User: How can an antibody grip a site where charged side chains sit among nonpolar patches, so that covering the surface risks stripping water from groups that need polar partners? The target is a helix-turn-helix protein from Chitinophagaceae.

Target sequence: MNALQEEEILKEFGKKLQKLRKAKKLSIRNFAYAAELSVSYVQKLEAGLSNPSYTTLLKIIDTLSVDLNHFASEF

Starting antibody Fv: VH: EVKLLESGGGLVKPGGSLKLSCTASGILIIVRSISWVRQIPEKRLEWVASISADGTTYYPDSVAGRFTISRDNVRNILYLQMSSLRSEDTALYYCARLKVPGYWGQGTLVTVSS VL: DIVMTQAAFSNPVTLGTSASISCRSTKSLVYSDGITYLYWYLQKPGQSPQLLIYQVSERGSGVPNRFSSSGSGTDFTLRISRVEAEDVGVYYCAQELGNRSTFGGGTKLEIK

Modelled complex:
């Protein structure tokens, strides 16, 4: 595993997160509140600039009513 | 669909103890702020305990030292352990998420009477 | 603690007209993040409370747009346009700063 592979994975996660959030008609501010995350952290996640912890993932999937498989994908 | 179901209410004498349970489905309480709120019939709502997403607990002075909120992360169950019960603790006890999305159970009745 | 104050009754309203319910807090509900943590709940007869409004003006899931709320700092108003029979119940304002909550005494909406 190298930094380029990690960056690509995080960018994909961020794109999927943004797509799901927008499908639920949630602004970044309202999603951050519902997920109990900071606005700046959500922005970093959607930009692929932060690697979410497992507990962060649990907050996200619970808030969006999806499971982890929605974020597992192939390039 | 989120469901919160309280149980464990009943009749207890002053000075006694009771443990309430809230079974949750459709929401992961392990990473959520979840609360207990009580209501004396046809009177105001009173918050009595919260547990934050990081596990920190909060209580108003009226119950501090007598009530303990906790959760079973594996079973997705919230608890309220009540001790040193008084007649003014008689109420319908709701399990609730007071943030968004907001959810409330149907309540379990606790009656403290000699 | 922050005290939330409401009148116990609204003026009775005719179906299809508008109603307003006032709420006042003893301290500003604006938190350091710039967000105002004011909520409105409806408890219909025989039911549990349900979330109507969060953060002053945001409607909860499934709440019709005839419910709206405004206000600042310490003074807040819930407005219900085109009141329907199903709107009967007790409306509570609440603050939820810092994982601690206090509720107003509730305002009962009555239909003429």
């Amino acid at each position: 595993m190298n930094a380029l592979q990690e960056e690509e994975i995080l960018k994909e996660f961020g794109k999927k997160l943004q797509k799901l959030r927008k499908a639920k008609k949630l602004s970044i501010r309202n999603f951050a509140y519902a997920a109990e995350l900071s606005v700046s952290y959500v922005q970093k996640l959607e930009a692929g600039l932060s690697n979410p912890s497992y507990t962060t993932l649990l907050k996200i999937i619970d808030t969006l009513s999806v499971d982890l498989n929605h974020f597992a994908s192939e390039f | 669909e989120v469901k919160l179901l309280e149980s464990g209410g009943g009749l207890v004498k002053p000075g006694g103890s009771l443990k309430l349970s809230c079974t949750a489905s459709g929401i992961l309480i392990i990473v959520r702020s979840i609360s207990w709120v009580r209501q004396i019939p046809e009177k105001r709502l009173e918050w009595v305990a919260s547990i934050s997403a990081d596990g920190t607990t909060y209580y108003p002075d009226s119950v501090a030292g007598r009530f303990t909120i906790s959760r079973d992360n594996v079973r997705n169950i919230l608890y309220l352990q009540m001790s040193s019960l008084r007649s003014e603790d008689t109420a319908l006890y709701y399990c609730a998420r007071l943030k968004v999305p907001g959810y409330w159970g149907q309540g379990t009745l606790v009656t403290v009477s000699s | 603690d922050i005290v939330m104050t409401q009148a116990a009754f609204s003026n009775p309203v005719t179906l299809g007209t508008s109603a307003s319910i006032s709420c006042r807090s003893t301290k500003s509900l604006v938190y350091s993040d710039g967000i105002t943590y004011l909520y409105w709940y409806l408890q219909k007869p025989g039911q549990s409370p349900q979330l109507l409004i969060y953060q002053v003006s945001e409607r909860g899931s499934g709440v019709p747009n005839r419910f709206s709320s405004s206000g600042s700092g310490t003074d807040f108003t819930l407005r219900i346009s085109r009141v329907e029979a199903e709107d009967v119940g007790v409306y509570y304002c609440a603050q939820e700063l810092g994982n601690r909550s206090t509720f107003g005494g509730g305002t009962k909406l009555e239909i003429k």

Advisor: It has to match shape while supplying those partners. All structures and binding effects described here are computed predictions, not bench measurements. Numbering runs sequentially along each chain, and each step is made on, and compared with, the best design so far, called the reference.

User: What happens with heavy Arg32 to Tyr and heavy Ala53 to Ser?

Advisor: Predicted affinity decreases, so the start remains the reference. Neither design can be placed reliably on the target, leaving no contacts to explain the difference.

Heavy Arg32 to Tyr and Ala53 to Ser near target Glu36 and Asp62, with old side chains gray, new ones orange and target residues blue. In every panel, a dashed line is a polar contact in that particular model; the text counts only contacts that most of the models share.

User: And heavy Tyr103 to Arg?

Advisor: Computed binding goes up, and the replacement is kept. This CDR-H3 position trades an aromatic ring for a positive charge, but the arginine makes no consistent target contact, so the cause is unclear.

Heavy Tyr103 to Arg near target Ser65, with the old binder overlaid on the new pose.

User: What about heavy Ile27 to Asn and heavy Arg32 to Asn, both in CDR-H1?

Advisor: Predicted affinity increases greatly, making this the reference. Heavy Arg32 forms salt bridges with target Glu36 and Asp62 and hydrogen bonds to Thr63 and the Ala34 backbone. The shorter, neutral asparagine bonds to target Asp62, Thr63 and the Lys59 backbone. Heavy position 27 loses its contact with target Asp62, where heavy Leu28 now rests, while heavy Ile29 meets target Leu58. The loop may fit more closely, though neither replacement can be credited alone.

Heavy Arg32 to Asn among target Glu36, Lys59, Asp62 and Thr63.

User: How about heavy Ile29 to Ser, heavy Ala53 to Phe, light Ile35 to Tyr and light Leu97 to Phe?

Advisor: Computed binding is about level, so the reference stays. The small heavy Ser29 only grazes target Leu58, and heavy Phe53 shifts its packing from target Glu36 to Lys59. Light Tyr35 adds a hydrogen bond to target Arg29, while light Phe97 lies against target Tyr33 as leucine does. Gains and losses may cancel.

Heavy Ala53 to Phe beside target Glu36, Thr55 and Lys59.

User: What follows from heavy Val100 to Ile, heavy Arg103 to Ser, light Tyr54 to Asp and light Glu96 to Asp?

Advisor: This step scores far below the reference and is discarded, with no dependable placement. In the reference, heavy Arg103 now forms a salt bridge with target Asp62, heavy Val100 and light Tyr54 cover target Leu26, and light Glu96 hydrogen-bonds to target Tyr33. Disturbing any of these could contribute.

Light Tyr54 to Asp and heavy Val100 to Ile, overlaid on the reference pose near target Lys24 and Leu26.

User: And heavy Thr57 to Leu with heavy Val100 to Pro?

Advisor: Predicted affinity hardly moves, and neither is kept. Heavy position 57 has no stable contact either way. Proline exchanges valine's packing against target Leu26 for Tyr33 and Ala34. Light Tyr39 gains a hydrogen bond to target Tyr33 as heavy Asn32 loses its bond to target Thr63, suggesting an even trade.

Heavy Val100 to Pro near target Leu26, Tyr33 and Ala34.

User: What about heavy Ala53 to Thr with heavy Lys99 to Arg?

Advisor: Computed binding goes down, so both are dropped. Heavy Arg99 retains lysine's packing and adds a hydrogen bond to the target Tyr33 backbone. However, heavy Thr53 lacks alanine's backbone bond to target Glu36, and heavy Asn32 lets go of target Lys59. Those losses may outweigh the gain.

★ ★ ★ ★ ★ ★ ★

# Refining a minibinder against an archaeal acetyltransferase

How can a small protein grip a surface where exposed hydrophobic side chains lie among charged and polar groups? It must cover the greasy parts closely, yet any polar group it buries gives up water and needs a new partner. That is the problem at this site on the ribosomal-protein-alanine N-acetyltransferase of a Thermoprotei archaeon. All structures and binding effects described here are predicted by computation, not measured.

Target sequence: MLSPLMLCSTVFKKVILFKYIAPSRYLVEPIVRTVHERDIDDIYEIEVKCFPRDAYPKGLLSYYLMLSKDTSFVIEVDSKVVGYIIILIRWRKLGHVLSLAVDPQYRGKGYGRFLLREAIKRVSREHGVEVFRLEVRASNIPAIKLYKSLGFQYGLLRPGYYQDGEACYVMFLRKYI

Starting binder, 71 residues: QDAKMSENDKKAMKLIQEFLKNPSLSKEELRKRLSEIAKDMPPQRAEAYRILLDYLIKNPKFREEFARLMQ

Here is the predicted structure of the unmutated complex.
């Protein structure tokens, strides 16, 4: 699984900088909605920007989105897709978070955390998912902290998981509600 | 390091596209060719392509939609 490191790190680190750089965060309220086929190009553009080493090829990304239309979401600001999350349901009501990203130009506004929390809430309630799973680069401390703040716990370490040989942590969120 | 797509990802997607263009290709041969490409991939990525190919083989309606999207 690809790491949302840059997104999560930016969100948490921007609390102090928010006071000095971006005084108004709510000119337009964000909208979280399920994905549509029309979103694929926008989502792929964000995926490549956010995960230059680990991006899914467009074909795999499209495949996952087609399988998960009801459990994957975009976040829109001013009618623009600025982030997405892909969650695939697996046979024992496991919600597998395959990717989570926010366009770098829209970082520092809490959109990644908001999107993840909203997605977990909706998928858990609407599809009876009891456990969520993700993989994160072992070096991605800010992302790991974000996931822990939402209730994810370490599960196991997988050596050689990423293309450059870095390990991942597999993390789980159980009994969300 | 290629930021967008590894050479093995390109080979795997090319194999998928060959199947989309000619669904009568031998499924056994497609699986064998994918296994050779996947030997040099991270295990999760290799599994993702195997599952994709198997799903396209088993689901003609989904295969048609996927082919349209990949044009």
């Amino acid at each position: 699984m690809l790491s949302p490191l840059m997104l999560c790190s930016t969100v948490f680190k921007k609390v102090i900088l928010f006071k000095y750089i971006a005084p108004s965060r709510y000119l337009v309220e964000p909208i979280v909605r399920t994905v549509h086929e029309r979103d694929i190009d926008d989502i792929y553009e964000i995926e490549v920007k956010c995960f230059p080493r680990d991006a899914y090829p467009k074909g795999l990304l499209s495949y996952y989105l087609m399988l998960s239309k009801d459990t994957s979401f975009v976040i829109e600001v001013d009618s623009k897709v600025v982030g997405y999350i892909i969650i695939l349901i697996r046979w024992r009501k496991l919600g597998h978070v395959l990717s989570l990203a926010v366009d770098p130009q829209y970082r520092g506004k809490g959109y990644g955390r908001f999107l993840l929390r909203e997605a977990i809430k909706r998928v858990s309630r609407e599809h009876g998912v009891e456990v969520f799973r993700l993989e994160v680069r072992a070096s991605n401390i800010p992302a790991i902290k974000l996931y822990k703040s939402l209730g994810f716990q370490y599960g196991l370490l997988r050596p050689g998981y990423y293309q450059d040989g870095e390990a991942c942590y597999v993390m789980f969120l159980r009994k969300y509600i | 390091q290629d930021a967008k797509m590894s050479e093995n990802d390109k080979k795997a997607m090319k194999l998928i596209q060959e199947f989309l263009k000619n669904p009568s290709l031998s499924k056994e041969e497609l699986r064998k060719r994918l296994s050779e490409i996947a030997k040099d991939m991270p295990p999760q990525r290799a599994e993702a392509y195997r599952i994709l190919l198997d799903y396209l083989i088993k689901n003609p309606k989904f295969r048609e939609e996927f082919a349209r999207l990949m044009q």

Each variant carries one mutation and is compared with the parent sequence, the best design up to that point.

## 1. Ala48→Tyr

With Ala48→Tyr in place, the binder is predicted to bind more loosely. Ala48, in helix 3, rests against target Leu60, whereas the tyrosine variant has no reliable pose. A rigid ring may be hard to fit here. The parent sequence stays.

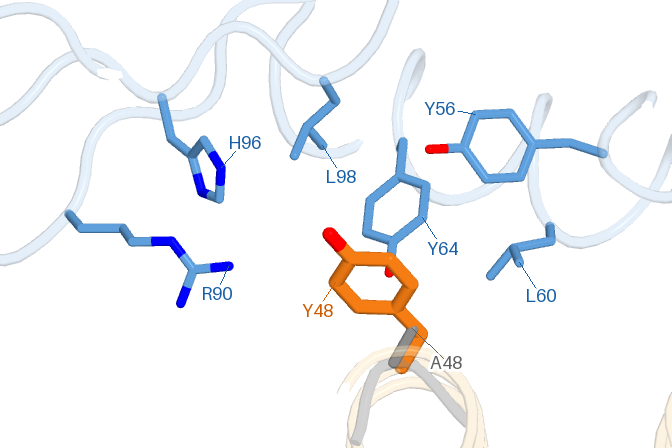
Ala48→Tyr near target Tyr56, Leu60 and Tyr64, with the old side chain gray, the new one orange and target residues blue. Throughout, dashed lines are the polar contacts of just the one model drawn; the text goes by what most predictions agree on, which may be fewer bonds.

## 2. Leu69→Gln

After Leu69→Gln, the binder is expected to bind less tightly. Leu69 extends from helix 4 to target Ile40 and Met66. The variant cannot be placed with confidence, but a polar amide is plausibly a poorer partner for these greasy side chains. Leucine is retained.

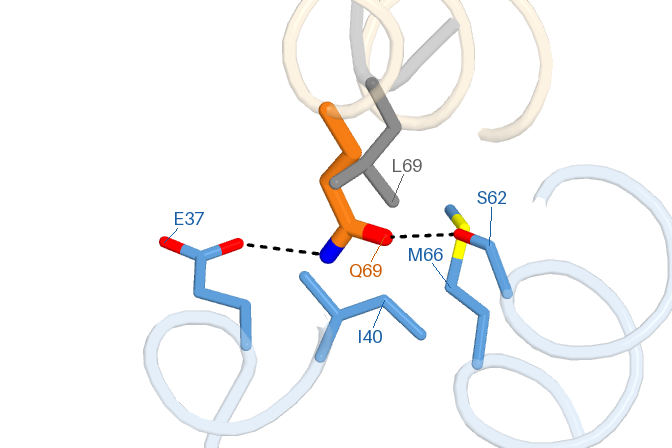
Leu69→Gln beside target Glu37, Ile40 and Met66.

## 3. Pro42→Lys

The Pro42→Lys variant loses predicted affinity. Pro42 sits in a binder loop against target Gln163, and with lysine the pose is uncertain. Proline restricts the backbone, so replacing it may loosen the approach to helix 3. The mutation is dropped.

★ ★ ★ ★ ★ ★ ★

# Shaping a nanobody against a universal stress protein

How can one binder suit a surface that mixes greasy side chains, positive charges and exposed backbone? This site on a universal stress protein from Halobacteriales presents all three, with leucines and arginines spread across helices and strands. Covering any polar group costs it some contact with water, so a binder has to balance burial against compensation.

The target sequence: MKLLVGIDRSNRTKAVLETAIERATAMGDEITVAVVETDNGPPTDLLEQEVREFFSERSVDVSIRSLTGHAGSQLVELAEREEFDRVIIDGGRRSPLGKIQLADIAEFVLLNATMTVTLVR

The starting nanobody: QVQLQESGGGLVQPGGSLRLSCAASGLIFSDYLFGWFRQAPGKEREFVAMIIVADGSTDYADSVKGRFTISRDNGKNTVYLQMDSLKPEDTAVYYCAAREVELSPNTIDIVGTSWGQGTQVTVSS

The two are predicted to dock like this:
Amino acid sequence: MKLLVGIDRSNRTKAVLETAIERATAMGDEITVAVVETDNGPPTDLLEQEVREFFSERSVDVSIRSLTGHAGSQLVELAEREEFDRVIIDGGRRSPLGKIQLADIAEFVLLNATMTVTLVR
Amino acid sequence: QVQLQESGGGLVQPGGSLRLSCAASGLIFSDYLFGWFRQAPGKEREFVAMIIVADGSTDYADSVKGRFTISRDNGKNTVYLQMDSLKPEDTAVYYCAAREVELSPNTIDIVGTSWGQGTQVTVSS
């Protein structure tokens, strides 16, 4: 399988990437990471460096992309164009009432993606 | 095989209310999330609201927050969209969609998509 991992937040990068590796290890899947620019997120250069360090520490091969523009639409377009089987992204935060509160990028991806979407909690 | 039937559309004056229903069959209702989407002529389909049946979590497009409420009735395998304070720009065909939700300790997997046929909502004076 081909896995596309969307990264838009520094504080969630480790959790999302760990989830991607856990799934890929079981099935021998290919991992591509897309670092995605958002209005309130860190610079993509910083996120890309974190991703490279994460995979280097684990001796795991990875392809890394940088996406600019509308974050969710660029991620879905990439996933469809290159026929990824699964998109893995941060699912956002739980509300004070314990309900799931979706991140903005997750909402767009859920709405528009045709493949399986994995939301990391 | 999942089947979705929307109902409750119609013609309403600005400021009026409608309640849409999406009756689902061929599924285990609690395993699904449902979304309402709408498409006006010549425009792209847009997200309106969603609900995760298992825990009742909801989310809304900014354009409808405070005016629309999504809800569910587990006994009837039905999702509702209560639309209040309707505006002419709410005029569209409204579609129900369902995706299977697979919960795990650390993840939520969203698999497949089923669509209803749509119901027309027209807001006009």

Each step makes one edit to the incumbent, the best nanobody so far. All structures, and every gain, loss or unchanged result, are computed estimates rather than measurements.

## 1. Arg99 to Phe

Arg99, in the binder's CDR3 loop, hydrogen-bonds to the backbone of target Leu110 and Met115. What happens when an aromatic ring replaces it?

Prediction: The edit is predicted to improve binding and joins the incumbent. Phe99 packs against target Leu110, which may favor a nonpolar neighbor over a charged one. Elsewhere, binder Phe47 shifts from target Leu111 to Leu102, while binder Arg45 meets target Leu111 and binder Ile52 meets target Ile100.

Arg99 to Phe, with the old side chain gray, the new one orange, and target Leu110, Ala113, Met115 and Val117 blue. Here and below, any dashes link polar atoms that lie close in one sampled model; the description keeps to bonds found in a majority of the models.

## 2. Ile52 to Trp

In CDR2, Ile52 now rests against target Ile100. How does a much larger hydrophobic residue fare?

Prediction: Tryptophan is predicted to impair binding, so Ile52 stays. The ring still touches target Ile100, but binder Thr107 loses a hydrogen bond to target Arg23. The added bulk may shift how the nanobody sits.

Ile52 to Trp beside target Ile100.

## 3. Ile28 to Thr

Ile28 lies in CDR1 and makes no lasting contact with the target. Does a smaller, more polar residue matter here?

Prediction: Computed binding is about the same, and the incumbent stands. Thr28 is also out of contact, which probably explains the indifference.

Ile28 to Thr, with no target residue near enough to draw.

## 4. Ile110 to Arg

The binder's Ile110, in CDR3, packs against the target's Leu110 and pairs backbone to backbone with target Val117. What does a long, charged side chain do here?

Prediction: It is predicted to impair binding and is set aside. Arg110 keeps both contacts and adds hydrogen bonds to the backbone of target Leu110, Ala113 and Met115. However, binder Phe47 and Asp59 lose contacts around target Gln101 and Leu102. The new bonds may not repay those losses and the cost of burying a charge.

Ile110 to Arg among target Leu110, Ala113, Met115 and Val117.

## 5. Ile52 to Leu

★ ★ ★ ★ ★ ★ ★

DIRECTIONS:
Copy down every line of the material above that includes the string "shifts".

RESULT OF THIS TASK:
Advisor: Computed binding is about level, so the reference stays. The small heavy Ser29 only grazes target Leu58, and heavy Phe53 shifts its packing from target Glu36 to Lys59. Light Tyr35 adds a hydrogen bond to target Arg29, while light Phe97 lies against target Tyr33 as leucine does. Gains and losses may cancel.
Prediction: The edit is predicted to improve binding and joins the incumbent. Phe99 packs against target Leu110, which may favor a nonpolar neighbor over a charged one. Elsewhere, binder Phe47 shifts from target Leu111 to Leu102, while binder Arg45 meets target Leu111 and binder Ile52 meets target Ile100.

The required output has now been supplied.